- AIM OF THE EXERCISE -
Please return every line in the entries below with the word "kept" in it.

- Stored entries -
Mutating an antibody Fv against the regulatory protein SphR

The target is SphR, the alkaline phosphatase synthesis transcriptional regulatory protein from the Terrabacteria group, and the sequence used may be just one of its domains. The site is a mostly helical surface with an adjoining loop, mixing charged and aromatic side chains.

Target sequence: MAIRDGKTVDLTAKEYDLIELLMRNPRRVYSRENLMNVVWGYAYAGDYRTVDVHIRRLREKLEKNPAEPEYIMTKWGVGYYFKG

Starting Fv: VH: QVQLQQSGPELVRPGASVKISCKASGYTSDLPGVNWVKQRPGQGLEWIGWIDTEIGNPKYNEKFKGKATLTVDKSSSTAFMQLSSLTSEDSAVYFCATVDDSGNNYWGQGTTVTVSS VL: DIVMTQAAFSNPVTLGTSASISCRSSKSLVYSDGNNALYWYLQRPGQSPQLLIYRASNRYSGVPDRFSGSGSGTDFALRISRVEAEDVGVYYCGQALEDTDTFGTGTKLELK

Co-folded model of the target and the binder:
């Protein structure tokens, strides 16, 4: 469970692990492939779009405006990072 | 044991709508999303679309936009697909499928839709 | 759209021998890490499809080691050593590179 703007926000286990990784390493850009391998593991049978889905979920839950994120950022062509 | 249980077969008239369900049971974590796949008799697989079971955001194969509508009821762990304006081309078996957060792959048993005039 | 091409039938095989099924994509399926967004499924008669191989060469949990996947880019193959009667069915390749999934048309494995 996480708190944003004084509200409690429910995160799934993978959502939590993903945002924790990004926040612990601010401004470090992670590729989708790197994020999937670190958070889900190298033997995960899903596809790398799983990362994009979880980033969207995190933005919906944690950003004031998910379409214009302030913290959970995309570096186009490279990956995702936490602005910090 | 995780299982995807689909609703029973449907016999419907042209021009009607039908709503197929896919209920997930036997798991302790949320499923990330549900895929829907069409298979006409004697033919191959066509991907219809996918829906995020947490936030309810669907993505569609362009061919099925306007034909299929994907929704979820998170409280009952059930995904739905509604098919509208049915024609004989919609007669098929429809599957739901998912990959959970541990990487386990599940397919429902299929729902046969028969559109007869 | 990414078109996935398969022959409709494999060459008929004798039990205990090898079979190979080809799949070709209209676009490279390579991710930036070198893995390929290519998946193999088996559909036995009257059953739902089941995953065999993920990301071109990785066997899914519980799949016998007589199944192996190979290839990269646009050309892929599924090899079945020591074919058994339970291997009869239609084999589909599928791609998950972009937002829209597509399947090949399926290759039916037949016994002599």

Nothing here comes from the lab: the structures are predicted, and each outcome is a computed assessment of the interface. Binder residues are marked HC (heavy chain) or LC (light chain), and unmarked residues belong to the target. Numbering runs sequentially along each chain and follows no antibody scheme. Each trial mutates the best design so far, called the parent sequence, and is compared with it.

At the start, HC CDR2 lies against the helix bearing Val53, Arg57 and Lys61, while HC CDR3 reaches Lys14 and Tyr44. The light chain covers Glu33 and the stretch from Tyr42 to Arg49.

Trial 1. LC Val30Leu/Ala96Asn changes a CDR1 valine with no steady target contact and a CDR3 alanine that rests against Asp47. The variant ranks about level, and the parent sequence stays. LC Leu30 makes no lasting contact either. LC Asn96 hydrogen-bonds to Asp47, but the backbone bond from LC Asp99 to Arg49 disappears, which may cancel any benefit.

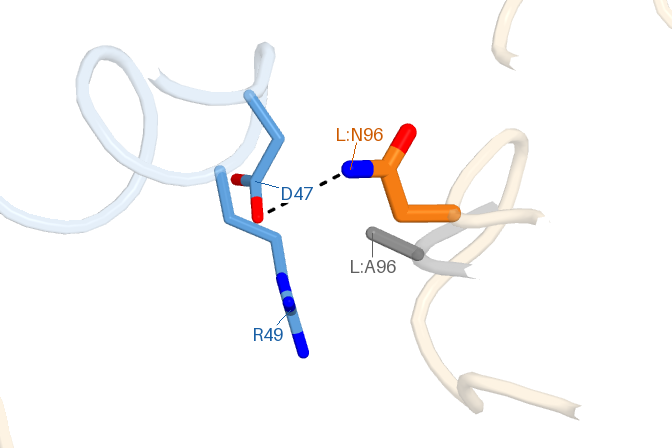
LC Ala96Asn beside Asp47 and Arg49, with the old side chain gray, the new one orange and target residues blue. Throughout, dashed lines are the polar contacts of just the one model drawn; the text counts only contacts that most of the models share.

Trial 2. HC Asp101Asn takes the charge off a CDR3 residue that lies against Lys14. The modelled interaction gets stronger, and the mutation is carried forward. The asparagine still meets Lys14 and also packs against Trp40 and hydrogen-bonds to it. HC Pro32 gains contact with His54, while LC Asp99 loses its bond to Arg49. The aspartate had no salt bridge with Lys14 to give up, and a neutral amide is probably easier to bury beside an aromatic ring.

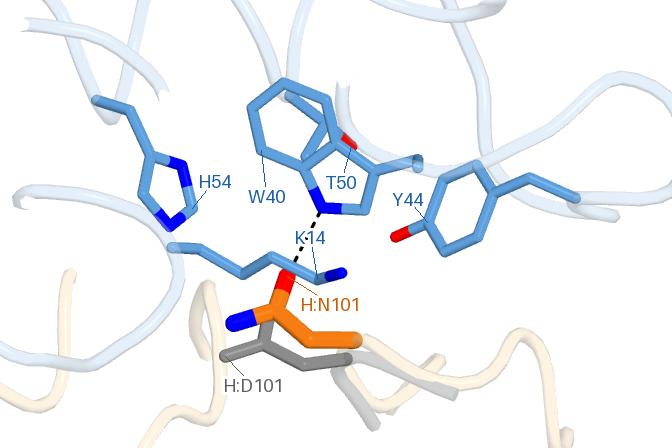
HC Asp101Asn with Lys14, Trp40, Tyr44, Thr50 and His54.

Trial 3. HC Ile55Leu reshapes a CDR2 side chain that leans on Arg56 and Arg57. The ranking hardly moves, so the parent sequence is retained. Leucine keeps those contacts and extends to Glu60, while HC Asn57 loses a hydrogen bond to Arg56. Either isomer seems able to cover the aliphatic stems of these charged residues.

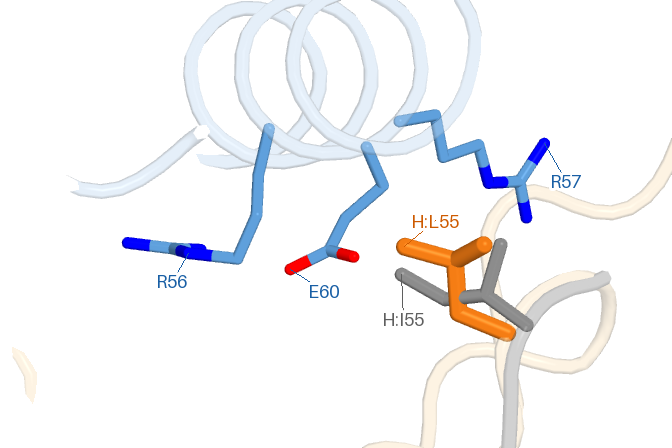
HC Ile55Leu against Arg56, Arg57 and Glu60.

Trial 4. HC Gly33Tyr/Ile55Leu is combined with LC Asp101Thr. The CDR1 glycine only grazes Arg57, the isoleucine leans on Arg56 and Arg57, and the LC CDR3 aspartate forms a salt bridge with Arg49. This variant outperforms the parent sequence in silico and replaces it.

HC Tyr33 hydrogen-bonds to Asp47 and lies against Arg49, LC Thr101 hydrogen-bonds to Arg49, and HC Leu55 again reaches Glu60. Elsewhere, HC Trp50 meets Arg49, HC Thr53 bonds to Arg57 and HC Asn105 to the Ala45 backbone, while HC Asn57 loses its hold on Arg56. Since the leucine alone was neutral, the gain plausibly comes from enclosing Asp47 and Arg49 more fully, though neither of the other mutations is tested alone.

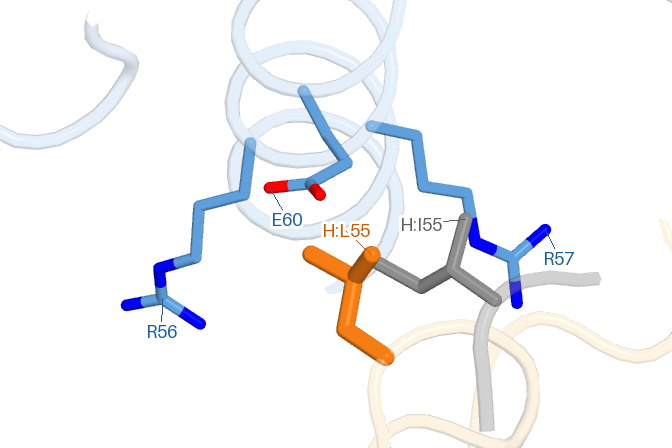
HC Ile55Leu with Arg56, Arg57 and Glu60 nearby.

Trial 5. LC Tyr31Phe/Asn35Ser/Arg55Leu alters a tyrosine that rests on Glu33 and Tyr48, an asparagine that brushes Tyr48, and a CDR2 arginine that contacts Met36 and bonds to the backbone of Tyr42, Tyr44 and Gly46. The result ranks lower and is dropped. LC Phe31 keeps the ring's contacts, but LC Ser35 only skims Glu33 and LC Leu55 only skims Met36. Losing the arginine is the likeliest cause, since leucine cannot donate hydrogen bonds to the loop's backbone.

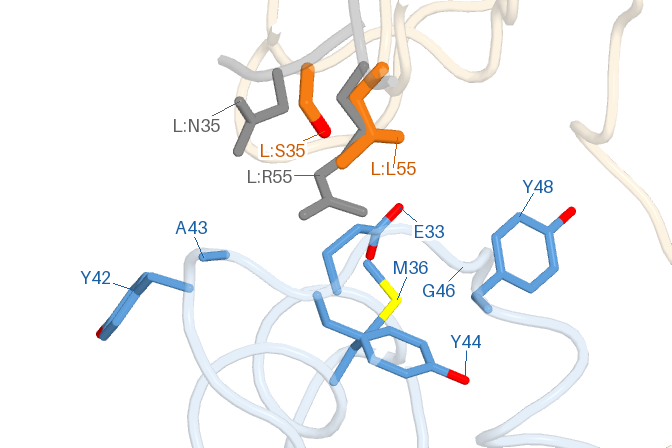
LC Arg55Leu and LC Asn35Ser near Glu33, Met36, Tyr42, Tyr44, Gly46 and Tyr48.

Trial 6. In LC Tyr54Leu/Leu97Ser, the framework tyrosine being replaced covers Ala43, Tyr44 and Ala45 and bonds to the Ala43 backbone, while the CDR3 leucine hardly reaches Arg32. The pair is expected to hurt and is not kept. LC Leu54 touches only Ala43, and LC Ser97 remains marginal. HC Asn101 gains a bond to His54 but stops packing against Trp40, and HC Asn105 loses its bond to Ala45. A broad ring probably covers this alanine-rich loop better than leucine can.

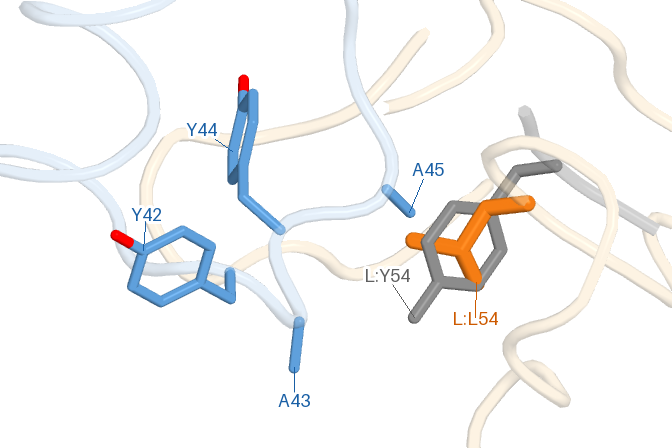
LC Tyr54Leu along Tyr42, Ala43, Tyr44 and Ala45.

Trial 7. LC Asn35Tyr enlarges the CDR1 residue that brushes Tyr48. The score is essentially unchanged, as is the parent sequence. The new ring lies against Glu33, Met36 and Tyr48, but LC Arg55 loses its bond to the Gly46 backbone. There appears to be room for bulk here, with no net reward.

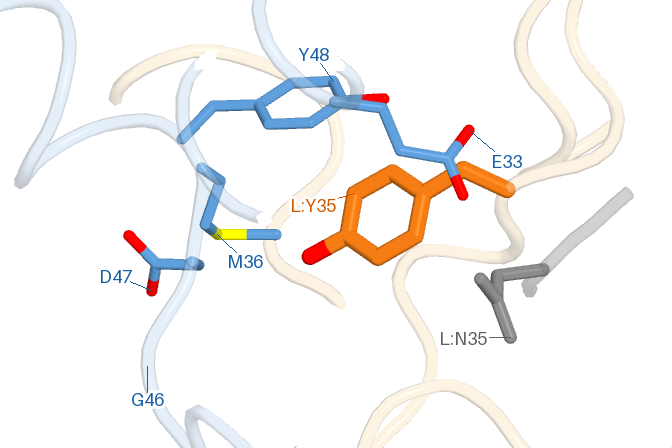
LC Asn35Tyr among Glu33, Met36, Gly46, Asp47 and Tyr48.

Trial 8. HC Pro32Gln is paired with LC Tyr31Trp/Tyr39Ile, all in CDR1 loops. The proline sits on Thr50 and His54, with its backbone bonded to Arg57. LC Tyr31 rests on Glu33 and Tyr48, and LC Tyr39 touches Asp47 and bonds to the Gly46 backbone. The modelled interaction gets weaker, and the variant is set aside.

==

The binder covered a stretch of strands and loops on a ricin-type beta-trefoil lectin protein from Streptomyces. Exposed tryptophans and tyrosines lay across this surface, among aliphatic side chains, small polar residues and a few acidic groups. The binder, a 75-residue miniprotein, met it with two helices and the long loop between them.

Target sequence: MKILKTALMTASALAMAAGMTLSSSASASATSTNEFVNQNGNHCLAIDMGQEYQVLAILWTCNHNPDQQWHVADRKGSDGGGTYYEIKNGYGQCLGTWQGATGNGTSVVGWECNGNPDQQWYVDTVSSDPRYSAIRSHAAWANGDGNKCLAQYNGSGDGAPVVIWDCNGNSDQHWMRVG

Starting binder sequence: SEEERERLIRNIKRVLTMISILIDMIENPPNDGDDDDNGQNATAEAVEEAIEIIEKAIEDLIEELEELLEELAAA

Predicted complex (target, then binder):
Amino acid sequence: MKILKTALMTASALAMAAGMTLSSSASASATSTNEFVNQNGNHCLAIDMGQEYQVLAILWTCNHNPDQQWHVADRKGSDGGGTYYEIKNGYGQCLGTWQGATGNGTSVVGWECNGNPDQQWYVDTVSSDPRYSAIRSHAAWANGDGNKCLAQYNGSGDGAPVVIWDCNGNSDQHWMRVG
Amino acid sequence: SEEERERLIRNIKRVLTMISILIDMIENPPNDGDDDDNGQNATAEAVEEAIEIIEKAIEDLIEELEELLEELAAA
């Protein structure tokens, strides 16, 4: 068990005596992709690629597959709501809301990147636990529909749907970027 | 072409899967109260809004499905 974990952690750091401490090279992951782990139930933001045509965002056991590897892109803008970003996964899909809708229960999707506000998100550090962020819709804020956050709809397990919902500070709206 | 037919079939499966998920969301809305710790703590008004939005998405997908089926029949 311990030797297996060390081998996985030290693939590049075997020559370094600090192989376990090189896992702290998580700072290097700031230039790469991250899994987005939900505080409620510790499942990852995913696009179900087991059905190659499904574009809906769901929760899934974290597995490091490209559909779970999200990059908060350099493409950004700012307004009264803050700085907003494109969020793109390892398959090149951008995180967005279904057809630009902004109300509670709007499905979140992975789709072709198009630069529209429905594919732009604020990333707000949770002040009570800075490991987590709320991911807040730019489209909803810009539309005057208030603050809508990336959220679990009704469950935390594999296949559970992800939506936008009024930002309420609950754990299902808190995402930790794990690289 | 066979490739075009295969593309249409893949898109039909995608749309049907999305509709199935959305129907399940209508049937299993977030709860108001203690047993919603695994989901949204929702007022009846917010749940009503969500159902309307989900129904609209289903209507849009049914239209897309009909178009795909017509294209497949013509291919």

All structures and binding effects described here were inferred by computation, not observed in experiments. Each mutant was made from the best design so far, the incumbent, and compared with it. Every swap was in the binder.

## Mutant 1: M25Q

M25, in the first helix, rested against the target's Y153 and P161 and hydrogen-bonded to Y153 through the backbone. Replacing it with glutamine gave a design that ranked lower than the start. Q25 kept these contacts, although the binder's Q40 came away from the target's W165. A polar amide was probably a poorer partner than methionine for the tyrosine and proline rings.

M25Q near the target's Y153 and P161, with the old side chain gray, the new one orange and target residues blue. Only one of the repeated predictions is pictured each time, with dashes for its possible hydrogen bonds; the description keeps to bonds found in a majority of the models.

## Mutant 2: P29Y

- SOLUTION TO THIS PROBLEM -
Trial 6. In LC Tyr54Leu/Leu97Ser, the framework tyrosine being replaced covers Ala43, Tyr44 and Ala45 and bonds to the Ala43 backbone, while the CDR3 leucine hardly reaches Arg32. The pair is expected to hurt and is not kept. LC Leu54 touches only Ala43, and LC Ser97 remains marginal. HC Asn101 gains a bond to His54 but stops packing against Trp40, and HC Asn105 loses its bond to Ala45. A broad ring probably covers this alanine-rich loop better than leucine can.
M25, in the first helix, rested against the target's Y153 and P161 and hydrogen-bonded to Y153 through the backbone. Replacing it with glutamine gave a design that ranked lower than the start. Q25 kept these contacts, although the binder's Q40 came away from the target's W165. A polar amide was probably a poorer partner than methionine for the tyrosine and proline rings.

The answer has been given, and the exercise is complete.